◆ EXERCISE PROMPT ◆
Transcribe the following entries word for word. End with the line where "structure tokens, strides" appears.
[ENTRIES SHOWN]
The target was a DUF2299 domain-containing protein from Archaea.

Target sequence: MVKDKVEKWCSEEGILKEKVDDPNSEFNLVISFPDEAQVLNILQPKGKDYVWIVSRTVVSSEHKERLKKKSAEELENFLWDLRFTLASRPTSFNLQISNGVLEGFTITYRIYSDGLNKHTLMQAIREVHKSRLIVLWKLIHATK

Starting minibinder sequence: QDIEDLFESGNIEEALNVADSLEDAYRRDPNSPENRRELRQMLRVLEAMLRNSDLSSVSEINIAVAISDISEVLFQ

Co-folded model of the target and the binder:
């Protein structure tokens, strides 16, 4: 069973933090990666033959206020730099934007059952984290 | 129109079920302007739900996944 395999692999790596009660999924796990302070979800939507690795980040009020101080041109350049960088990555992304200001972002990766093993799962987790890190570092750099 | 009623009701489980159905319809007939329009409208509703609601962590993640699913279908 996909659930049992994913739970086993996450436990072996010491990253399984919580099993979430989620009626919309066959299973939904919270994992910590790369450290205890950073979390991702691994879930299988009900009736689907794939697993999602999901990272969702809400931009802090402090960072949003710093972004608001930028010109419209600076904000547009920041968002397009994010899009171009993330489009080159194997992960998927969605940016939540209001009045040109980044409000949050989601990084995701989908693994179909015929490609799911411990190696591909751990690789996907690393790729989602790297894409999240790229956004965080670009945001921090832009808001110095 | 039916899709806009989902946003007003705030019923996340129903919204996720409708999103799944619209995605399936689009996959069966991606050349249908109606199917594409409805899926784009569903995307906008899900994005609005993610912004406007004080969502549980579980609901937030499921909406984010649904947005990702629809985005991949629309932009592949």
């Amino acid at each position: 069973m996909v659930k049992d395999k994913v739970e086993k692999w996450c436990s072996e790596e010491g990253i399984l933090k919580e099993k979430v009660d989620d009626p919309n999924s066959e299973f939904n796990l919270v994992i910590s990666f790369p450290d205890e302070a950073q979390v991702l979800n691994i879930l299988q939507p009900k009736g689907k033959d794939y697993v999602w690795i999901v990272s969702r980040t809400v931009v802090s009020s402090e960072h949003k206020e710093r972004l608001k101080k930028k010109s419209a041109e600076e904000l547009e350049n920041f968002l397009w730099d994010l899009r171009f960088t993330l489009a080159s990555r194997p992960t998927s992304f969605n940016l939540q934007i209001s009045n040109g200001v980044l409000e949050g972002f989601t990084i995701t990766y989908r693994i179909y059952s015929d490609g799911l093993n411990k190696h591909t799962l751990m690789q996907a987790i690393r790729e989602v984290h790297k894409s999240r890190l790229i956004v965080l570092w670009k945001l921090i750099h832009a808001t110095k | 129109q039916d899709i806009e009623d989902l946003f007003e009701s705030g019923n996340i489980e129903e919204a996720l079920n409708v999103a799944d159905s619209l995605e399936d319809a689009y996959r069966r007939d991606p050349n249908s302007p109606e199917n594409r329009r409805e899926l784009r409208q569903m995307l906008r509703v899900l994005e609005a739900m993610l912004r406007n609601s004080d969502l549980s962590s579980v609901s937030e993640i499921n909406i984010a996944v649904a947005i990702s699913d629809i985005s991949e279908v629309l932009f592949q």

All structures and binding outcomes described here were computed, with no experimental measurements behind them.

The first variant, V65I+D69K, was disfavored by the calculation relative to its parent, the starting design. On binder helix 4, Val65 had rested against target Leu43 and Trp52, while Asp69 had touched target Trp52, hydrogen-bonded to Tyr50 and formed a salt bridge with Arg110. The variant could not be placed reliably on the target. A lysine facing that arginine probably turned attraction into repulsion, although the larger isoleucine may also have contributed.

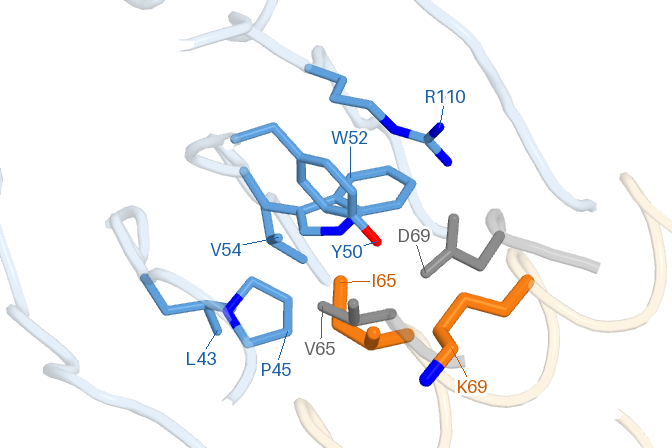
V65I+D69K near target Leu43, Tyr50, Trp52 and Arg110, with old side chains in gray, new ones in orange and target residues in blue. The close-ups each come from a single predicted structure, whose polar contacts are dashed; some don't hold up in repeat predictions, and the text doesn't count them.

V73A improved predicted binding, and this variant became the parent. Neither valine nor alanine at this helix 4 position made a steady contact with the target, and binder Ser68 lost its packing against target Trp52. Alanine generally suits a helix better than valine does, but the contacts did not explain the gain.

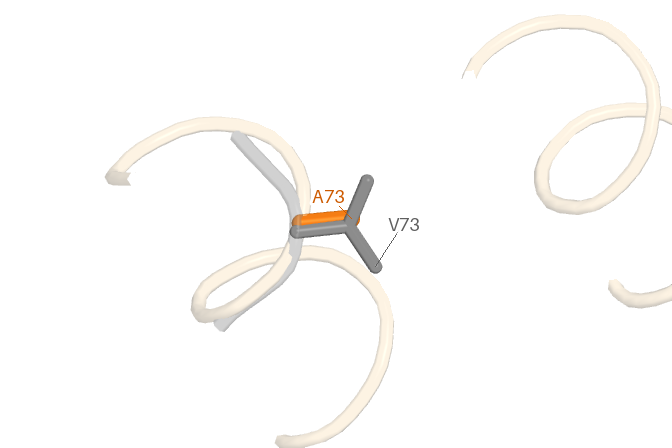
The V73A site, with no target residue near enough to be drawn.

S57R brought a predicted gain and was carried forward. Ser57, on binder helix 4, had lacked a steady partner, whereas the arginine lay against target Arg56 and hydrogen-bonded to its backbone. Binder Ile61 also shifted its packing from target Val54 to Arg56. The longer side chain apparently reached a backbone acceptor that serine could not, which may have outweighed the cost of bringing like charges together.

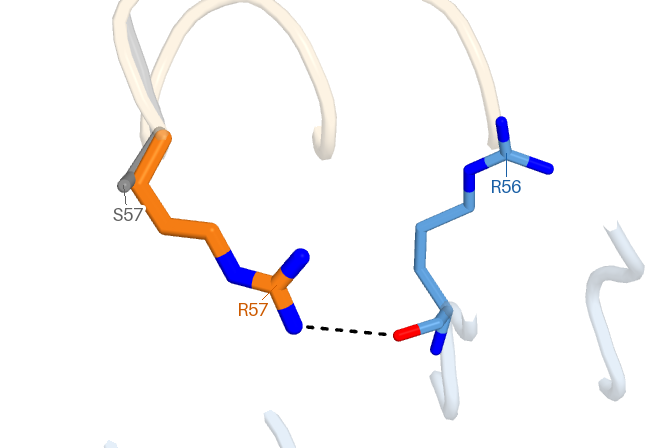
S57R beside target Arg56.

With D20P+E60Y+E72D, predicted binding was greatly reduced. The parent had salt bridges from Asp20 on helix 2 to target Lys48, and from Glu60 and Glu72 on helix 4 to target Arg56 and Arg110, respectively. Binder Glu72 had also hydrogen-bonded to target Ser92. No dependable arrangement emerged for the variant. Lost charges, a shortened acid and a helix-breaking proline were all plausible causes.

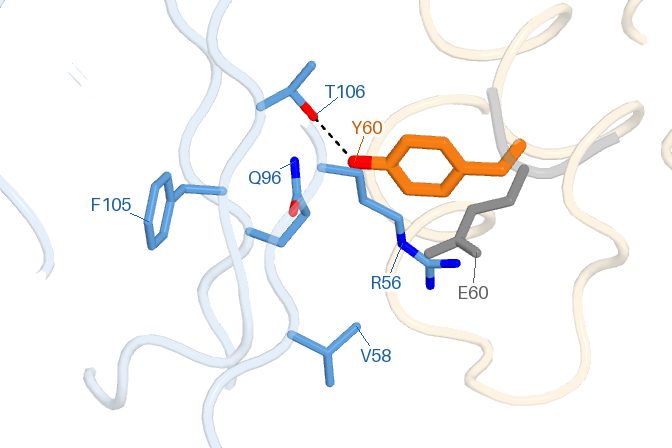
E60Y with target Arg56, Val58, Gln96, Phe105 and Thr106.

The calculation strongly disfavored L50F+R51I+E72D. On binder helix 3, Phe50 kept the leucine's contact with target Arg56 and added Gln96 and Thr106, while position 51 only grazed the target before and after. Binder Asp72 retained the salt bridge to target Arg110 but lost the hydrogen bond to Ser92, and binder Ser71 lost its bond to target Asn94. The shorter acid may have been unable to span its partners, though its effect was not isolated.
[/ENTRIES SHOWN]
◆ WORKED SOLUTION ◆
The target was a DUF2299 domain-containing protein from Archaea.

Target sequence: MVKDKVEKWCSEEGILKEKVDDPNSEFNLVISFPDEAQVLNILQPKGKDYVWIVSRTVVSSEHKERLKKKSAEELENFLWDLRFTLASRPTSFNLQISNGVLEGFTITYRIYSDGLNKHTLMQAIREVHKSRLIVLWKLIHATK

Starting minibinder sequence: QDIEDLFESGNIEEALNVADSLEDAYRRDPNSPENRRELRQMLRVLEAMLRNSDLSSVSEINIAVAISDISEVLFQ

Co-folded model of the target and the binder:
């Protein structure tokens, strides 16, 4: 069973933090990666033959206020730099934007059952984290 | 129109079920302007739900996944 395999692999790596009660999924796990302070979800939507690795980040009020101080041109350049960088990555992304200001972002990766093993799962987790890190570092750099 | 009623009701489980159905319809007939329009409208509703609601962590993640699913279908 996909659930049992994913739970086993996450436990072996010491990253399984919580099993979430989620009626919309066959299973939904919270994992910590790369450290205890950073979390991702691994879930299988009900009736689907794939697993999602999901990272969702809400931009802090402090960072949003710093972004608001930028010109419209600076904000547009920041968002397009994010899009171009993330489009080159194997992960998927969605940016939540209001009045040109980044409000949050989601990084995701989908693994179909015929490609799911411990190696591909751990690789996907690393790729989602790297894409999240790229956004965080670009945001921090832009808001110095 | 039916899709806009989902946003007003705030019923996340129903919204996720409708999103799944619209995605399936689009996959069966991606050349249908109606199917594409409805899926784009569903995307906008899900994005609005993610912004406007004080969502549980579980609901937030499921909406984010649904947005990702629809985005991949629309932009592949």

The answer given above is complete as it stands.